The above diagram commutes, since \(\varphi \) is a homomorphism, so \((F\varphi )(p)=(F\varphi \circ c_{p}\circ \pi _{2})(x)=(F\varphi \circ c_{q}\circ \pi _{2})(x)=(F\varphi )(q)\). Therefore \(p=q\) as required. 

Case 2

\(X=\emptyset \): According to our general assumption, \(F\iota :F\emptyset \rightarrow F1\) is injective. Thus in order to separate \(p,q\;{\in }\; F\emptyset ,\) it is enough to separate \((F\iota )(p)\;{\in }\; F(1)\) from \((F\iota )(q)\;{\in }\; F(1)\) which is possible due to the previous case.

Corollary 2

If \(\square \) is monotonic and separating then every difunctional simulation is an \(F\)-congruence.

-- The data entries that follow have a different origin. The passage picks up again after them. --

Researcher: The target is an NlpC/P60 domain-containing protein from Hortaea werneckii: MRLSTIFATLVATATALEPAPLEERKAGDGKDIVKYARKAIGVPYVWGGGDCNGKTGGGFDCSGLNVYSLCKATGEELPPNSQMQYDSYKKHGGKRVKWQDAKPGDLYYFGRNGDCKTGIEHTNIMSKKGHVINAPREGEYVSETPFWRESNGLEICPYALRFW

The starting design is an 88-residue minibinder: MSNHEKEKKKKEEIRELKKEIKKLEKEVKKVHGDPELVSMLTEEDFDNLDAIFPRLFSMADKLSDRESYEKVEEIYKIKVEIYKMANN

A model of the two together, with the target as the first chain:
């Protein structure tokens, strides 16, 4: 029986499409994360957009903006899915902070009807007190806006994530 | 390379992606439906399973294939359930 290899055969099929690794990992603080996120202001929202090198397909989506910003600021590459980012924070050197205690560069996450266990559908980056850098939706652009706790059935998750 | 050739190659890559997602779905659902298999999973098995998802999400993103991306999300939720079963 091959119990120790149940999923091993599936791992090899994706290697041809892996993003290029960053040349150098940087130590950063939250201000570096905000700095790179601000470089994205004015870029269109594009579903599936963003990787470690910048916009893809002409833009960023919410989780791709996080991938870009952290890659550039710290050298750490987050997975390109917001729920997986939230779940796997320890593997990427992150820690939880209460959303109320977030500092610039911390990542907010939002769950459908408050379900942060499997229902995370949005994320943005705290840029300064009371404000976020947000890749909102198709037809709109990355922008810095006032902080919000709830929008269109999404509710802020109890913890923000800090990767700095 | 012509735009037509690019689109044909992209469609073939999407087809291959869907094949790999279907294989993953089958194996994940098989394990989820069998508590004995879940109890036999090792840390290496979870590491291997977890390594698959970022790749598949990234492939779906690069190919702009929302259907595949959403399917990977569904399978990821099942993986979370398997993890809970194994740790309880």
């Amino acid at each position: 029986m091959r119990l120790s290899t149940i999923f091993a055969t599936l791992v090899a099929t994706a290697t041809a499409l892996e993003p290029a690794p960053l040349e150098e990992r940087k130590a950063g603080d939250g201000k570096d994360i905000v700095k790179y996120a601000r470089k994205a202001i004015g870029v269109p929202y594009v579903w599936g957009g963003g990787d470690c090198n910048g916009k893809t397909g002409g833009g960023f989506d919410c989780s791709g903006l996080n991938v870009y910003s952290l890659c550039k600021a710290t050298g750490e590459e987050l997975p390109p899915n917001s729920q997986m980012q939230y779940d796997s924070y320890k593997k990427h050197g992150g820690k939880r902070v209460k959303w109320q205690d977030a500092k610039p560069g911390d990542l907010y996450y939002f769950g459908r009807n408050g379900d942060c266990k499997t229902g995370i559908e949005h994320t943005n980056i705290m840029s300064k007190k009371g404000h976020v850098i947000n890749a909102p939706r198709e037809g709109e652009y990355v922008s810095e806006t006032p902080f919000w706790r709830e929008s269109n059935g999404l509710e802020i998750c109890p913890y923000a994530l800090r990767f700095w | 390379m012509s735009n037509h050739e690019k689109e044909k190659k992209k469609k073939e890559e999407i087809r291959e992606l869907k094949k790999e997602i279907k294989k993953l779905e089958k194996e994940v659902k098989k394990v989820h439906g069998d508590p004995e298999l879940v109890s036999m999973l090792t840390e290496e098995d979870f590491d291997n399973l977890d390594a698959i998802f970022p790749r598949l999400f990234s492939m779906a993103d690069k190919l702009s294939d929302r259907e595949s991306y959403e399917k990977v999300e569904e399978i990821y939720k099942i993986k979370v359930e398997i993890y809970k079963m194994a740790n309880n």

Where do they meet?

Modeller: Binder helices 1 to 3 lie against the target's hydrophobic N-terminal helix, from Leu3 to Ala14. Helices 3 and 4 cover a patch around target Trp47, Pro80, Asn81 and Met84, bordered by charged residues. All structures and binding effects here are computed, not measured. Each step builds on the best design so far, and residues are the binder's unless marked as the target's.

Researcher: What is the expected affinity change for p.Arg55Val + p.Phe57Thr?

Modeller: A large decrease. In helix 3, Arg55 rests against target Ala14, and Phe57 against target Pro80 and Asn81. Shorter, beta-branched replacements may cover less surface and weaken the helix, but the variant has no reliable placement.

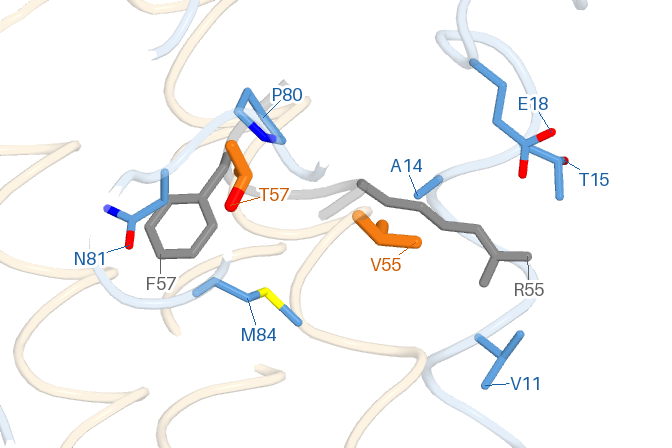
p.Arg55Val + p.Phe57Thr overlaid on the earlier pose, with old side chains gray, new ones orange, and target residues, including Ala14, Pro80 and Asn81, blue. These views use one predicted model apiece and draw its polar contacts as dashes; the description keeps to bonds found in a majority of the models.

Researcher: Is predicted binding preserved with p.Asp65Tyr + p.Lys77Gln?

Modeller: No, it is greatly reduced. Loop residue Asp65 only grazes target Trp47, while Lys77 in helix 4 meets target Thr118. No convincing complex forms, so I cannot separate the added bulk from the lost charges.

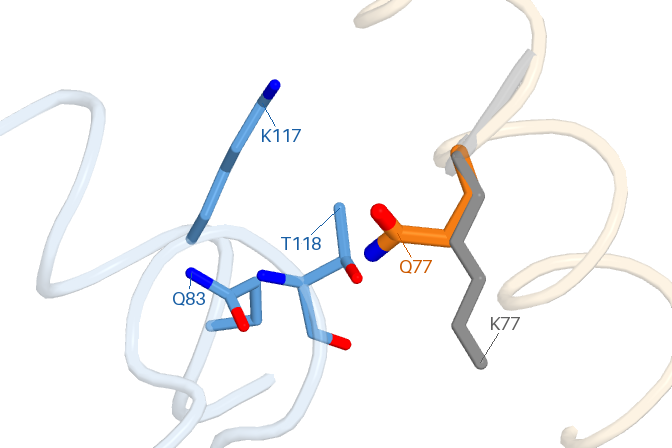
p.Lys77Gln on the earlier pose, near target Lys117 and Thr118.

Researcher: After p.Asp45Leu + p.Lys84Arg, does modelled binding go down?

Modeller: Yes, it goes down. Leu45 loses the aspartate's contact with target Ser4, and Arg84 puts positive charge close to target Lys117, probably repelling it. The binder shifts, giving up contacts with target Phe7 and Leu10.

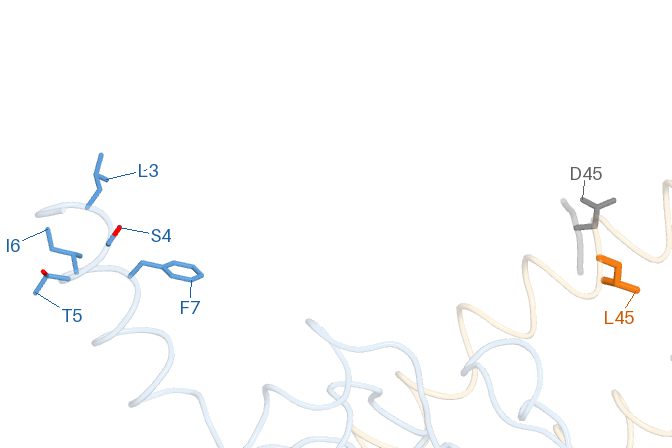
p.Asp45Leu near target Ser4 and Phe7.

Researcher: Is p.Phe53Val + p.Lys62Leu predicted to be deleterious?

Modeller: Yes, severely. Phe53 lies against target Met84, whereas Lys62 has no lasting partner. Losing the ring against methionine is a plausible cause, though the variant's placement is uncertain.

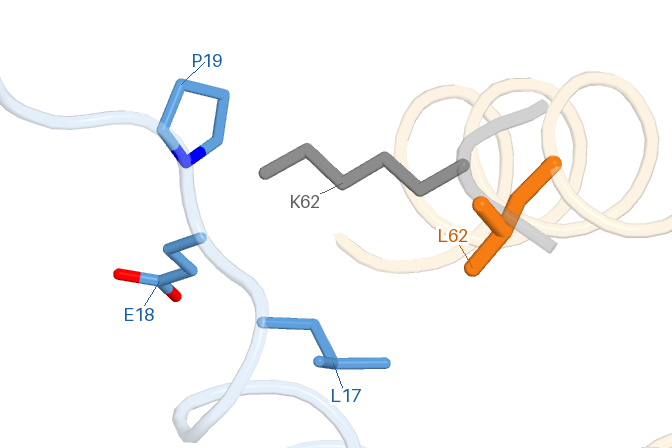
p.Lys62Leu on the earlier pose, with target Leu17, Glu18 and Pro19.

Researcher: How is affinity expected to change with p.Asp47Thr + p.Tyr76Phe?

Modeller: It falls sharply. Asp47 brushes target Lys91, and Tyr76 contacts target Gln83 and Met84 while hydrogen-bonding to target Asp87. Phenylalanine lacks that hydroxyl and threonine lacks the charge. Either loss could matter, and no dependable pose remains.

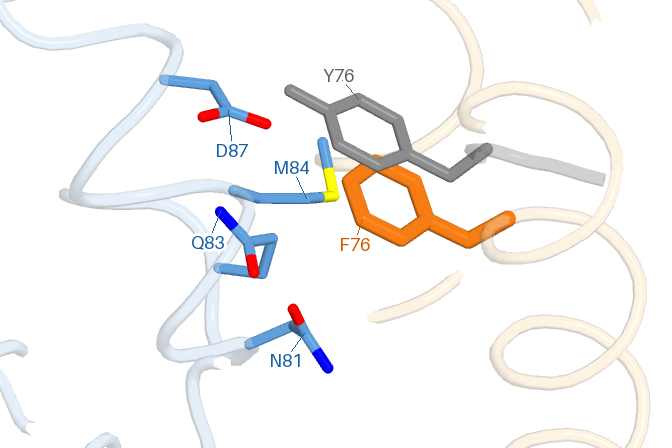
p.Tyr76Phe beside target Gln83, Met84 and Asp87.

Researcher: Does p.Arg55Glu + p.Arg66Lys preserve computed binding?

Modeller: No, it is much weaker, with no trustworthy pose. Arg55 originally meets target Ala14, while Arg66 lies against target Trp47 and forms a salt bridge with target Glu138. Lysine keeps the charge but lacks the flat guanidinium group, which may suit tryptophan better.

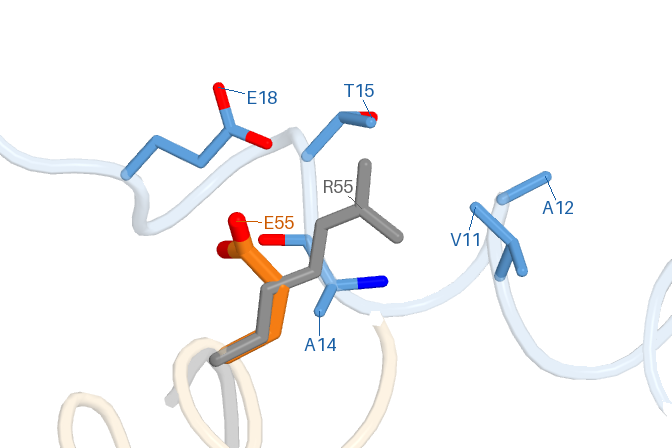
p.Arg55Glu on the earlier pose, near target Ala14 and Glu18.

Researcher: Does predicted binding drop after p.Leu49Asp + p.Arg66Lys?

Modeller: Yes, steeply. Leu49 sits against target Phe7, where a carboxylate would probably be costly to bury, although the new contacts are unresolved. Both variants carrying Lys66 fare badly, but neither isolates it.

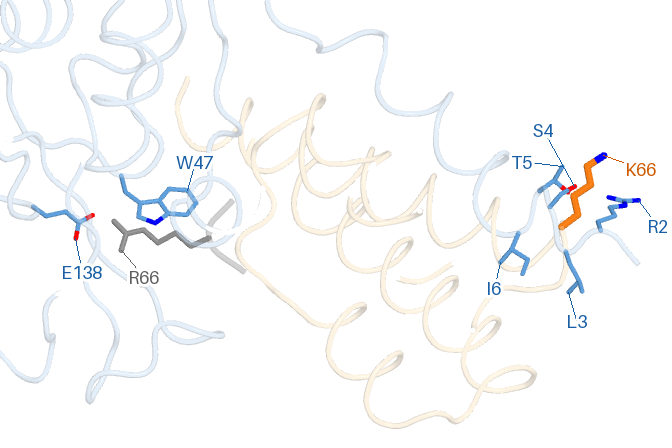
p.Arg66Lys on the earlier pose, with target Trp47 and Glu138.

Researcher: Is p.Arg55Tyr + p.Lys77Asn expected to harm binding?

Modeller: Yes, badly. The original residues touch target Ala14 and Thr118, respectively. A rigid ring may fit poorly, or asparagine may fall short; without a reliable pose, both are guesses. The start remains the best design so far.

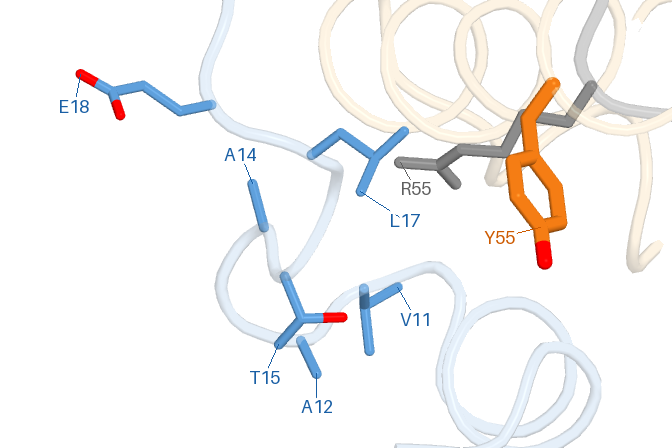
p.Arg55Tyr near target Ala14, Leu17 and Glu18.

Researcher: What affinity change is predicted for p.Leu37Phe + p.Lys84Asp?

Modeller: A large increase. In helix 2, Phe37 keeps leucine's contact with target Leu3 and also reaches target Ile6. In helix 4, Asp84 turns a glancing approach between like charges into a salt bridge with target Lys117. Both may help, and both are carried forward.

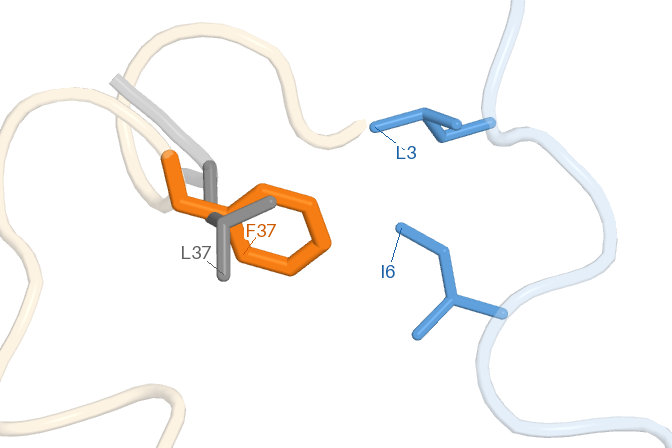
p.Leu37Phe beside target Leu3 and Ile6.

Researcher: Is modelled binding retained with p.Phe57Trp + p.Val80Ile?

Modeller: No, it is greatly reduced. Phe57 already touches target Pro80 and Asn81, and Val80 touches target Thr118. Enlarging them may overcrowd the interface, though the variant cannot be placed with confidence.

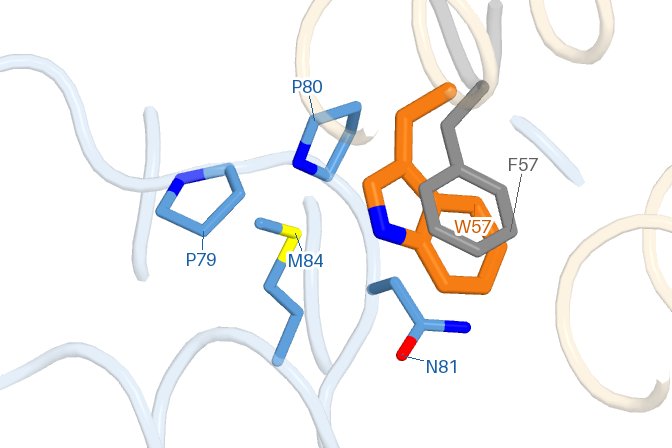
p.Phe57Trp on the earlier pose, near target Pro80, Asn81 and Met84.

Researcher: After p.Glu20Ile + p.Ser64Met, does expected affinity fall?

As a further corollary, we obtain a converse to another result found in [3].

Corollary 3

Let \((\square _{i})_{i\;{\in }\; I}\) be monotonic. Then \((\square _{i})_{i\;{\in }\; I}\) are separating and \(F\) weakly preserves pullbacks if and only if each difunctional simulation is an \(F\)-bisimulation.

Proof

The direction from left to right is from [3]. For the converse, suppose that each difunctional simulation is an \(F\)-bisimulation. Then by monotony each \(F\)-congruence is an \(F\)-bisimulation. This is the same as saying that \(F\) weakly preserves pullbacks. Similarly, every difunctional simulation is an \(F\)-congruence, hence by the above proposition, \((\square _{i})_{i\;{\in }\; I}\) is separating.

6 Conclusion and Further Work

We have given a new definition of coalgebraic simulation, which has the advantage to be amenable to diagrammatic reasoning. We have demonstrated its use with a number of results and related our definition to that of Gorín and Schröder in [3]. In the case where our boxes (respectively predicate liftings) are monotonic, a general assumption in the paper [3], our definition agrees with that of the authors. We have related our simulations to 2-dimensional congruences (so called \(F\)-congruences). We suspect that the set of all \(F\)-congruences between fixed coalgebras \(\mathcal {A}\) and \(\mathcal {B}\) forms a complete lattice with the natural ordering. However we were only able to show it under the additional assumption that there exists a set of separating monotonic boxes \((\square _{i})_{i\;{\in }\; I}\). In that case, \(F\)-congruences are bidirectional simulations and their supremum is given by difunctional closure. We leave it open whether the existence of a separating set \((\square _{i})_{i\;{\in }\; I}\) is needed.